Magnitude and impact
Schizophrenia affects 20 million people worldwide but is not as common as many other mental disorders. Schizophrenia also commonly starts earlier among men.

Schizophrenia is associated with considerable disability and may affect educational and occupational performance.

People with schizophrenia are 2 - 3 times more likely to die early than the general population . This is often due to physical illnesses, such as cardiovascular, metabolic and infectious diseases.

Stigma, discrimination and violation of human rights of people with schizophrenia is common.

Causes of schizophrenia
Research has not identified one single factor. It is thought that an interaction between genes and a range of environmental factors may cause schizophrenia.

Psychosocial factors may also contribute to schizophrenia.

Services
More than 69% of people with schizophrenia are not receiving appropriate care (3). Ninety per cent of people with untreated schizophrenia live in low- and middle- income countries. Lack of access to mental health services is an important issue. Furthermore, people with schizophrenia are less likely to seek care than the general population.

Management
Schizophrenia is treatable. Treatment with medicines and psychosocial support is effective. However, most people with chronic schizophrenia lack access to treatment.

There is clear evidence that old-style mental hospitals are not effective in providing the treatment that people with mental disorders need and violate basic human rights of persons with mental disorders. Efforts to transfer care from mental health institutions to the community need to be expanded and accelerated. The engagement of family members and the wider community in providing support is very important.
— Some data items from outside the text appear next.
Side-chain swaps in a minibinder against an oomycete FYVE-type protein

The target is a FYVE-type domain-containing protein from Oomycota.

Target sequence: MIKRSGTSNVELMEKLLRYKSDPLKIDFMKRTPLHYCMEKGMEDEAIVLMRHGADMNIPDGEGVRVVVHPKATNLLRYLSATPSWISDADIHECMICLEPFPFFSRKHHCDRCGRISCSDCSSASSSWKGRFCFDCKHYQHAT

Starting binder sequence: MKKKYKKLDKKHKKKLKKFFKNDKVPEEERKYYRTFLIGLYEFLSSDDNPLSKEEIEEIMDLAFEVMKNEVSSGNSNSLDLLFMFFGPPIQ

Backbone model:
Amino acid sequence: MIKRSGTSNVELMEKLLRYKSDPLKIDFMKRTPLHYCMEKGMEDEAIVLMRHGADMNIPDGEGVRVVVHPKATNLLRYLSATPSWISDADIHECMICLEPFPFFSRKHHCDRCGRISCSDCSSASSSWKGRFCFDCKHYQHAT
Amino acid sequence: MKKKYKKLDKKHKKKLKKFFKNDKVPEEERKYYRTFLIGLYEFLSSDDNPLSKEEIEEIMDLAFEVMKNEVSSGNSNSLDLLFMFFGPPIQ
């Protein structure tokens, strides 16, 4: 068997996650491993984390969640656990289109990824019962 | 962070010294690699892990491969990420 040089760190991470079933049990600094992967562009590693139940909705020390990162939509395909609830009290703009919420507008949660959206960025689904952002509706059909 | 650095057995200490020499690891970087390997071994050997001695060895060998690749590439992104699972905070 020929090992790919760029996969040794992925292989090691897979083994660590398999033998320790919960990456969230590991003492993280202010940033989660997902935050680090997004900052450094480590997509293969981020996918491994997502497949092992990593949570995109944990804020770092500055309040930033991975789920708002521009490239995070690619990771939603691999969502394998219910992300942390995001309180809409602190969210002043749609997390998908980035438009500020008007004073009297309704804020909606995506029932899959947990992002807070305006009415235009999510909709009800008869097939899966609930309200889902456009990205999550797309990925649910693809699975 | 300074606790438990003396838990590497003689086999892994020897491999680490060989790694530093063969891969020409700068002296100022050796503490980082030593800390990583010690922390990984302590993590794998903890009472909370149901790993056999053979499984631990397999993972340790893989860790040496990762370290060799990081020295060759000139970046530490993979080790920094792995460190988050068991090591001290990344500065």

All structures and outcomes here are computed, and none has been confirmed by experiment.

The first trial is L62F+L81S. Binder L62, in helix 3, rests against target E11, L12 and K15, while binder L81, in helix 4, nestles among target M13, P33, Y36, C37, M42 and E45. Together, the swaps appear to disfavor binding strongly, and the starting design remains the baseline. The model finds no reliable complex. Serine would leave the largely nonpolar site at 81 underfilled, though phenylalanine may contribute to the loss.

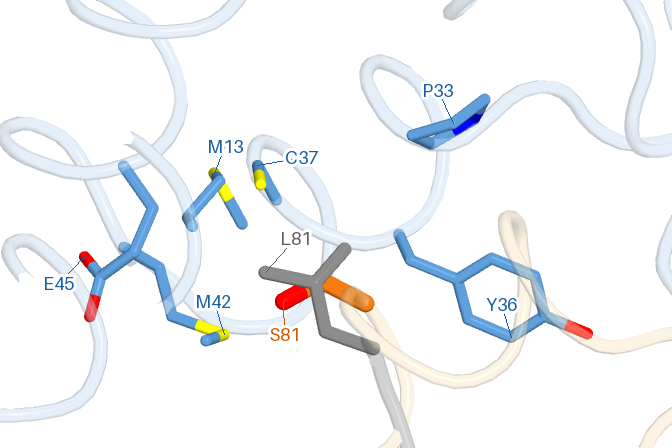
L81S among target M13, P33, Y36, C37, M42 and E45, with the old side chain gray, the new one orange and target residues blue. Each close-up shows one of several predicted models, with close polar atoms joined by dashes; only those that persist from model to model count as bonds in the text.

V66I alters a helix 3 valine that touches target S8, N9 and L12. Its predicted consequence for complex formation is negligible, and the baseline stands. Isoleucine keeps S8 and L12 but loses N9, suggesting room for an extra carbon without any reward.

Programmes in several low- and middle- income countries (e.g. Ethiopia, Guinea-Bissau, India, Iran, Pakistan and United Republic of Tanzania) have demonstrated the feasibility of providing care to people with severe mental illness through the primary health-care system by:

training primary health-care personnel;
providing access to essential drugs;
supporting families in providing home care;
educating the public to decrease stigma and discrimination;
enhancing independent living skills through recovery-oriented psychosocial interventions (e.g. life skills training, social skills training) for people with schizophrenia and for their families and/or caregivers; and
facilitating independent living, if possible, or assisted living, supported housing and supported employment for people with schizophrenia. This can act as a base for people with schizophrenia to achieve recovery goals. People affected by schizophrenia often face difficulty in obtaining or retaining normal employment or housing opportunities.
Human rights violations
People with schizophrenia are prone to human rights violations both inside mental health institutions and in communities. Stigma of the disorder is high. This contributes to discrimination, which can in turn limit access to general health care, education, housing and employment.

WHO response
WHO's Mental Health Gap Action Programme (mhGAP), launched in 2008, uses evidence-based technical guidance, tools and training packages to expand service in countries, especially in resource-poor settings. It focuses on a prioritized set of conditions, directing capacity building towards non-specialized health-care providers in an integrated approach that promotes mental health at all levels of care. Currently mhGAP is being implemented in more than 100 WHO Member States.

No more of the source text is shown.